In the second chapter of the book, titled The Victory of Christianity, Keller shares some thoughts that I found quite compelling. The section of the chapter wherein these ideas are raises has “Residual Christianity and the Problem of Evil” as its sub-title. Consider the following in regards to the ascendancy of the problem of evil as a difficult doctrine:
"It is often noted that the United States became secularized more slowly than Europe and Canada, but secularization has nevertheless moved forward. Despite the Deism of American founders such as Thomas Jefferson, several powerful spiritual awakenings kept American public culture characterized by Christian beliefs. In particular, those included the universality of human sin, that every person has a nature prone to and capable of great evil. This meant that "moral evil"–terrible suffering and pain inflicted by human beings on other human beings–was easy to explain. It was seen as part and parcel of living within the sinful human race. In addition, the doctrine of inherent human sinful ness also explained natural evil. Because we had turned from God, it was understandable that our world would be a dark and broken place, since it was under the judgment of a just God. And so earthquakes as well as invasions were occasions for public calls for widespread and repentance." (57)
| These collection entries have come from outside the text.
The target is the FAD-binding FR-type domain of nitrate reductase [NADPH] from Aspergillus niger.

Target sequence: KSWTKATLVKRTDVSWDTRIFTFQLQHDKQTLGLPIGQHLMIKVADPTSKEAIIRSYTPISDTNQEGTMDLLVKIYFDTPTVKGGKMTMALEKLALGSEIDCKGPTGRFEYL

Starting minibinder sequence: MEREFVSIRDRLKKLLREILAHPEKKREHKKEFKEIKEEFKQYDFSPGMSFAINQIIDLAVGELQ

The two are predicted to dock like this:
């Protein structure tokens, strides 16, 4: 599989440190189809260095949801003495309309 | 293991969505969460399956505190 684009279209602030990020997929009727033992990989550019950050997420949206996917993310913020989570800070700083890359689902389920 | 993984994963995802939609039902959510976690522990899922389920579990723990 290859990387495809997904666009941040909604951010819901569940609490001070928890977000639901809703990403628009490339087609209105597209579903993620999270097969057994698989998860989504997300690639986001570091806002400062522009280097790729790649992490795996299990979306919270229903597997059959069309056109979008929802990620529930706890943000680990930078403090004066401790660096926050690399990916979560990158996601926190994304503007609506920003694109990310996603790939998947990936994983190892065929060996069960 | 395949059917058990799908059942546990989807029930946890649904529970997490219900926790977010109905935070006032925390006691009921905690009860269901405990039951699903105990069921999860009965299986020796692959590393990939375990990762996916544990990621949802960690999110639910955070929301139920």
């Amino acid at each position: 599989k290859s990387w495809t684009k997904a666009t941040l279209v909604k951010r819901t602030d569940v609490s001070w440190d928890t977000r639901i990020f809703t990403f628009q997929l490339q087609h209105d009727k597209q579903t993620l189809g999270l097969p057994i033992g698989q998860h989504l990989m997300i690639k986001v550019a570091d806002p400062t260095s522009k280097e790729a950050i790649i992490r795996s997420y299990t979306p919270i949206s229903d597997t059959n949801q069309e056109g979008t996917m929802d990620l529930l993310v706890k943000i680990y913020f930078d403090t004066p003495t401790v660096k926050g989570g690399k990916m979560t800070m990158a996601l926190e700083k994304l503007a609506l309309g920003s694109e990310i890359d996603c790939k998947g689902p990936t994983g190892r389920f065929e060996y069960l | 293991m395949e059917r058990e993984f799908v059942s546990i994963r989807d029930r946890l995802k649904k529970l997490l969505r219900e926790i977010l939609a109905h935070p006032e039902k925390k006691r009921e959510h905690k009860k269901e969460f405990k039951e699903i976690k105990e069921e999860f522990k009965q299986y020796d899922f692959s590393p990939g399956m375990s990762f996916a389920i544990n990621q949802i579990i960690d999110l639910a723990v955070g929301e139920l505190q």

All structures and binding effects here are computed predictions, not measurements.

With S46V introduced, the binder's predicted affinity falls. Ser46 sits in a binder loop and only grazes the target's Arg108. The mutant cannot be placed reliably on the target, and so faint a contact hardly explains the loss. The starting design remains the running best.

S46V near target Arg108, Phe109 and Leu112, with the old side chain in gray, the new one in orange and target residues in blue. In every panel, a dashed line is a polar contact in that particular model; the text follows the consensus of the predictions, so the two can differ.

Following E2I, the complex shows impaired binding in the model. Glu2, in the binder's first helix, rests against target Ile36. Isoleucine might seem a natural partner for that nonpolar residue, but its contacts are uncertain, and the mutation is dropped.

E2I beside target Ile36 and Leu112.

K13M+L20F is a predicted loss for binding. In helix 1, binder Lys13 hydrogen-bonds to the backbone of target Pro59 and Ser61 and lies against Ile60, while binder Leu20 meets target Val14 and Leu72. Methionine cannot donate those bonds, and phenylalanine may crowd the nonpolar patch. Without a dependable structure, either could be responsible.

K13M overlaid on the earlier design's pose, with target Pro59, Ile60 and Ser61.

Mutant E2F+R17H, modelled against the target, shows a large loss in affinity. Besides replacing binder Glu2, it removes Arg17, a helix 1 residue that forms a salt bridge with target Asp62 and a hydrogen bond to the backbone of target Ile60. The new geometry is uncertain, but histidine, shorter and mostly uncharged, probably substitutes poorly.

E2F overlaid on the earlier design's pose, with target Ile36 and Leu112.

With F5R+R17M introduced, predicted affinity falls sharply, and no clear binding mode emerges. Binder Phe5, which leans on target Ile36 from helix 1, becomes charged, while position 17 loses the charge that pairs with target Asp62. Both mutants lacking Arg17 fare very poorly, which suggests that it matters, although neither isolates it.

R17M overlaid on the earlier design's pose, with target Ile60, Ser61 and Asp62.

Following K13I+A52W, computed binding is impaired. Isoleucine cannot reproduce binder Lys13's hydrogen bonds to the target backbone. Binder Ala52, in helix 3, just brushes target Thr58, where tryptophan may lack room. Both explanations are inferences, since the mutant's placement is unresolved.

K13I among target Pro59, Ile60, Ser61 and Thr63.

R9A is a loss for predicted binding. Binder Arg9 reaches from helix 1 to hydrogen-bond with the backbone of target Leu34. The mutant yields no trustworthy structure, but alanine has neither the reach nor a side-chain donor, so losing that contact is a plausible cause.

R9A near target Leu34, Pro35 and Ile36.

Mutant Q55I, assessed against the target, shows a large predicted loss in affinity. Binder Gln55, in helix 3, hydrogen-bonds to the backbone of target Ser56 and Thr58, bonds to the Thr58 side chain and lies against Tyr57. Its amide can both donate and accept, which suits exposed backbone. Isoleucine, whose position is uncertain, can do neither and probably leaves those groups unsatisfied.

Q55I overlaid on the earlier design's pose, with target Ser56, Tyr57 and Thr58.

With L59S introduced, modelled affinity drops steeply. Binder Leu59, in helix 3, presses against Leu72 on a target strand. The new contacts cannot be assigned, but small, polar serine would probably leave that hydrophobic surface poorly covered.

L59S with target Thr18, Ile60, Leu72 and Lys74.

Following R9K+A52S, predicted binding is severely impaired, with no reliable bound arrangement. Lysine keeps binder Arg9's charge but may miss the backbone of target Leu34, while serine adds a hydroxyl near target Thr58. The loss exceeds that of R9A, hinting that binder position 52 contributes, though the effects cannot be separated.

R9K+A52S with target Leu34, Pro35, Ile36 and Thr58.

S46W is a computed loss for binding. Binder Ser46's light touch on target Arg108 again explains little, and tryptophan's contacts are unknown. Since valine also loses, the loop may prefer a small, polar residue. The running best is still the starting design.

Essentially, Keller suggests that the problem of evil wasn’t a problem until recently, or at least, wasn’t as big of a problem as it has become. The reason? Christians in the past, which lived in Western countries at a much higher proportion than they do now, held certain beliefs which “dealt” with the problem of evil in a more satisfactory manner.
Keller continues, noting the transformation of our beliefs, writing:
And so we have come to our present day. All of Western societies live within the secular frame, and even though many people still profess fairly traditional believes in God, most are affected by this frame. We see ourselves as able to control our own destiny, able to discern for ourselves what is right and wrong, and we see God is obligated to arrange things for our benefit, especially if we live a good enough life according to our own chosen standards. (57) Keller is clear on his opinion of the effects of this doctrinal metamorphosis, bluntly stating, “this secularized belief in God, or this residue of Christianity, may be the worst possible preexisting condition in which to encounter suffering” (58).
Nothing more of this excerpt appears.